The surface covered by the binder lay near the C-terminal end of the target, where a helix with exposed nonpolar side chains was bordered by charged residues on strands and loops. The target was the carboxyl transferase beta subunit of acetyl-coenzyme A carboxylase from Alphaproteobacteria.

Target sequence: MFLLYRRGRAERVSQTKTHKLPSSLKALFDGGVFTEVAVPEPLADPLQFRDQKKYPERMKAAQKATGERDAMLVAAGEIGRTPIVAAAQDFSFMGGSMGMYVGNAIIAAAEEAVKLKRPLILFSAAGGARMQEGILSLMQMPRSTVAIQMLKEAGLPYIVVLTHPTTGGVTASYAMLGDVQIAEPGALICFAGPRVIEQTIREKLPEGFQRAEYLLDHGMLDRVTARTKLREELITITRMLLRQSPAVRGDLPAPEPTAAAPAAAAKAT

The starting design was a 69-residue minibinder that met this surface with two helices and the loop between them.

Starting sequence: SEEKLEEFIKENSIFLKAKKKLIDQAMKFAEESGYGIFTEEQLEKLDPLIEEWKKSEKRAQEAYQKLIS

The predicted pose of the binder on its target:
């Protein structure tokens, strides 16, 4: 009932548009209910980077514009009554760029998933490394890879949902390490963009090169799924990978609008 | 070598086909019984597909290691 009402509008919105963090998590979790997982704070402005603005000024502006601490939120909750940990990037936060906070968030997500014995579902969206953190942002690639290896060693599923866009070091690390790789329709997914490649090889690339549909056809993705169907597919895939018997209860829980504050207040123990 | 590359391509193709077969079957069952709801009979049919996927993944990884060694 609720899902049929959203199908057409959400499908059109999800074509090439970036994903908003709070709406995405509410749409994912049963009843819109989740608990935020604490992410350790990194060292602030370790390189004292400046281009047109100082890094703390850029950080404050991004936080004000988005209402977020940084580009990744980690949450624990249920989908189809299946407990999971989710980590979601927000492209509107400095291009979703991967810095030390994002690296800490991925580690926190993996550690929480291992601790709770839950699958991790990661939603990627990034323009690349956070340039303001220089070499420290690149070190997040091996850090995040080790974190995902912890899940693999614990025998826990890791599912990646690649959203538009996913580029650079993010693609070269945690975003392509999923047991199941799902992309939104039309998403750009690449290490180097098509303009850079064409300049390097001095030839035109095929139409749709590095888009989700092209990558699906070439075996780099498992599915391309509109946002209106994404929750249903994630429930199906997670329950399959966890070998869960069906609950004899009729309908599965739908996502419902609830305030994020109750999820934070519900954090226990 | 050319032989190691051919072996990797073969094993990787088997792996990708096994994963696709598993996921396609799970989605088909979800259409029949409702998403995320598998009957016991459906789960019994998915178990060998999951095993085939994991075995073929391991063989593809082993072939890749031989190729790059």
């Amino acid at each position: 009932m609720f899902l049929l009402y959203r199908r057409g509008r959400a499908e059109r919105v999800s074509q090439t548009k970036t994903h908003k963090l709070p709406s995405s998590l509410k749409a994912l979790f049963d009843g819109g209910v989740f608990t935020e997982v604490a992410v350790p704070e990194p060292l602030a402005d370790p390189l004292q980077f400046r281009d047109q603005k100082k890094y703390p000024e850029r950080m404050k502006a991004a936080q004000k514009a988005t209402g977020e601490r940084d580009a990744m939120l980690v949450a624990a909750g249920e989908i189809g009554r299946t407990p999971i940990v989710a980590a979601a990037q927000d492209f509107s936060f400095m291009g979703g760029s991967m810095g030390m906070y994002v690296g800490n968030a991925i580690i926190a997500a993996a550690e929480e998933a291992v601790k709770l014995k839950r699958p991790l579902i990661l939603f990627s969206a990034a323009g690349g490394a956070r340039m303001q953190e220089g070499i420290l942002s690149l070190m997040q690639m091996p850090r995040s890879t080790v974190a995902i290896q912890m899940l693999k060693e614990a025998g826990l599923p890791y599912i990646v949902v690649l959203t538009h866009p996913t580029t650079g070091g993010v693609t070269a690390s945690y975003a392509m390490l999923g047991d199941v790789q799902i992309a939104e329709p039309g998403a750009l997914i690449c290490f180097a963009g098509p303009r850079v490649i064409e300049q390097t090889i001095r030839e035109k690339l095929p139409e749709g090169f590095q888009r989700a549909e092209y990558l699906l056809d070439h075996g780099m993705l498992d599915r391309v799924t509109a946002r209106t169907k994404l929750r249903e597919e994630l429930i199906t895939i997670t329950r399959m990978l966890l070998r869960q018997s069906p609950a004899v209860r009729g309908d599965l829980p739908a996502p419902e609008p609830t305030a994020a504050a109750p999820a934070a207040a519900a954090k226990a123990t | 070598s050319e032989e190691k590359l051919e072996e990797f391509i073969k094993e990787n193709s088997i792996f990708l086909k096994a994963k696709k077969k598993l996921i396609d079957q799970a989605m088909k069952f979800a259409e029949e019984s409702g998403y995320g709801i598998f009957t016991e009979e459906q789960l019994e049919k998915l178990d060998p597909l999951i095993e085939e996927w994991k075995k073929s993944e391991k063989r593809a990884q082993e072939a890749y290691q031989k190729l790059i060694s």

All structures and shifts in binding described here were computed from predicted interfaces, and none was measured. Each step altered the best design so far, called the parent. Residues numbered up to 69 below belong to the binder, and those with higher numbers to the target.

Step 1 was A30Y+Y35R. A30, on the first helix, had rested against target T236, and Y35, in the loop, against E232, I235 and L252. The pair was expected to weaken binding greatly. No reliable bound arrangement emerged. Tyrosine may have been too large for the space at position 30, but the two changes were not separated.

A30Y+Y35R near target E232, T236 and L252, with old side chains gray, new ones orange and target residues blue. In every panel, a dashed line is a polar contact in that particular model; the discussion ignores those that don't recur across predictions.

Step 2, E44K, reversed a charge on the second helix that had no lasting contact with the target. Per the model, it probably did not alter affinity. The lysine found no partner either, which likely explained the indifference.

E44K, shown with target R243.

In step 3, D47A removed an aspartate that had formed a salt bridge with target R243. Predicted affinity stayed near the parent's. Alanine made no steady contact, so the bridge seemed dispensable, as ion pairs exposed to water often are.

---

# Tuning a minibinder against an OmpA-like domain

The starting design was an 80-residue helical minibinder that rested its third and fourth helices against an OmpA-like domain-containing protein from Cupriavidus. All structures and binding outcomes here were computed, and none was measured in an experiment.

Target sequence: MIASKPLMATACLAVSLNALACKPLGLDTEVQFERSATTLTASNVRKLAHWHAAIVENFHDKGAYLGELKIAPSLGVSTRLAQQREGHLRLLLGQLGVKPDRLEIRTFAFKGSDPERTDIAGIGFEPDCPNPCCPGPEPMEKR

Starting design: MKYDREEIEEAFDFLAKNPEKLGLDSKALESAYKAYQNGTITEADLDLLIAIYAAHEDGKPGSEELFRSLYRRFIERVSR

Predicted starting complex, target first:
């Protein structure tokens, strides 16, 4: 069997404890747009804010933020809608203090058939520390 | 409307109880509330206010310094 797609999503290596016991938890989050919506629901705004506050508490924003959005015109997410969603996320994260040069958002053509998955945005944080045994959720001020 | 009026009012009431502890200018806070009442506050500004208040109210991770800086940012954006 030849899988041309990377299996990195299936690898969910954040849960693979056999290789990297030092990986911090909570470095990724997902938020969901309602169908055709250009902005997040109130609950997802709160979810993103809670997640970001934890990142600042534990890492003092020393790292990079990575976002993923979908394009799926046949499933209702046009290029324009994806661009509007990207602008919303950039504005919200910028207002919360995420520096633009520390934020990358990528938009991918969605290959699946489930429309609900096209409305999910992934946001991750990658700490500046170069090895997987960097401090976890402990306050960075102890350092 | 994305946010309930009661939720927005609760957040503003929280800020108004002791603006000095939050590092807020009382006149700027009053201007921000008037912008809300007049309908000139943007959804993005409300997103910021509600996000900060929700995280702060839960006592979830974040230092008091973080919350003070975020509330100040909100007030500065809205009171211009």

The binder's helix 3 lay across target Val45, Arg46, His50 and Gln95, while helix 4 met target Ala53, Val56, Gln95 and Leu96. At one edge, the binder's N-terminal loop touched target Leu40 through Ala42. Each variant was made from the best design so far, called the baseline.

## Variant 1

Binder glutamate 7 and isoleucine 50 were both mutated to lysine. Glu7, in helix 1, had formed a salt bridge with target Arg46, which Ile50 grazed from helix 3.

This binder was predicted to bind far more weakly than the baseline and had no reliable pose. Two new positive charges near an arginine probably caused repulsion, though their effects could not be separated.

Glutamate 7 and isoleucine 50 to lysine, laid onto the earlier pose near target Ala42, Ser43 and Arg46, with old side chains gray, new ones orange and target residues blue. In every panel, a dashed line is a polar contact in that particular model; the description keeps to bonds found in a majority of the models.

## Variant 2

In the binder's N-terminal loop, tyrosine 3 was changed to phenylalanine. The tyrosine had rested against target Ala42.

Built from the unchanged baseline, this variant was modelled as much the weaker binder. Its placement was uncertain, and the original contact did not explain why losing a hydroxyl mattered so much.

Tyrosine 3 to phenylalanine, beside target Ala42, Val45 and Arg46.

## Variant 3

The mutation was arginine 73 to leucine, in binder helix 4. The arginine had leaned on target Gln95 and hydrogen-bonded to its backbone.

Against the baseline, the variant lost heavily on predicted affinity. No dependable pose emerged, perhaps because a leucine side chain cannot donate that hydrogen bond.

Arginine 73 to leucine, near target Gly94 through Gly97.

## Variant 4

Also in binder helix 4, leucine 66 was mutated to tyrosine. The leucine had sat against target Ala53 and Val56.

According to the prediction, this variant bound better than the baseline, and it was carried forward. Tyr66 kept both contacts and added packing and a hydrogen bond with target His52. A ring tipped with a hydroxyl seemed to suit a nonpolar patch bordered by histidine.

---

WORK TO BE COMPLETED >> Where does the word "reliable" appear in the material above? Copy every line that holds it.

RESPONSE BELOW >>
Step 1 was A30Y+Y35R. A30, on the first helix, had rested against target T236, and Y35, in the loop, against E232, I235 and L252. The pair was expected to weaken binding greatly. No reliable bound arrangement emerged. Tyrosine may have been too large for the space at position 30, but the two changes were not separated.
This binder was predicted to bind far more weakly than the baseline and had no reliable pose. Two new positive charges near an arginine probably caused repulsion, though their effects could not be separated.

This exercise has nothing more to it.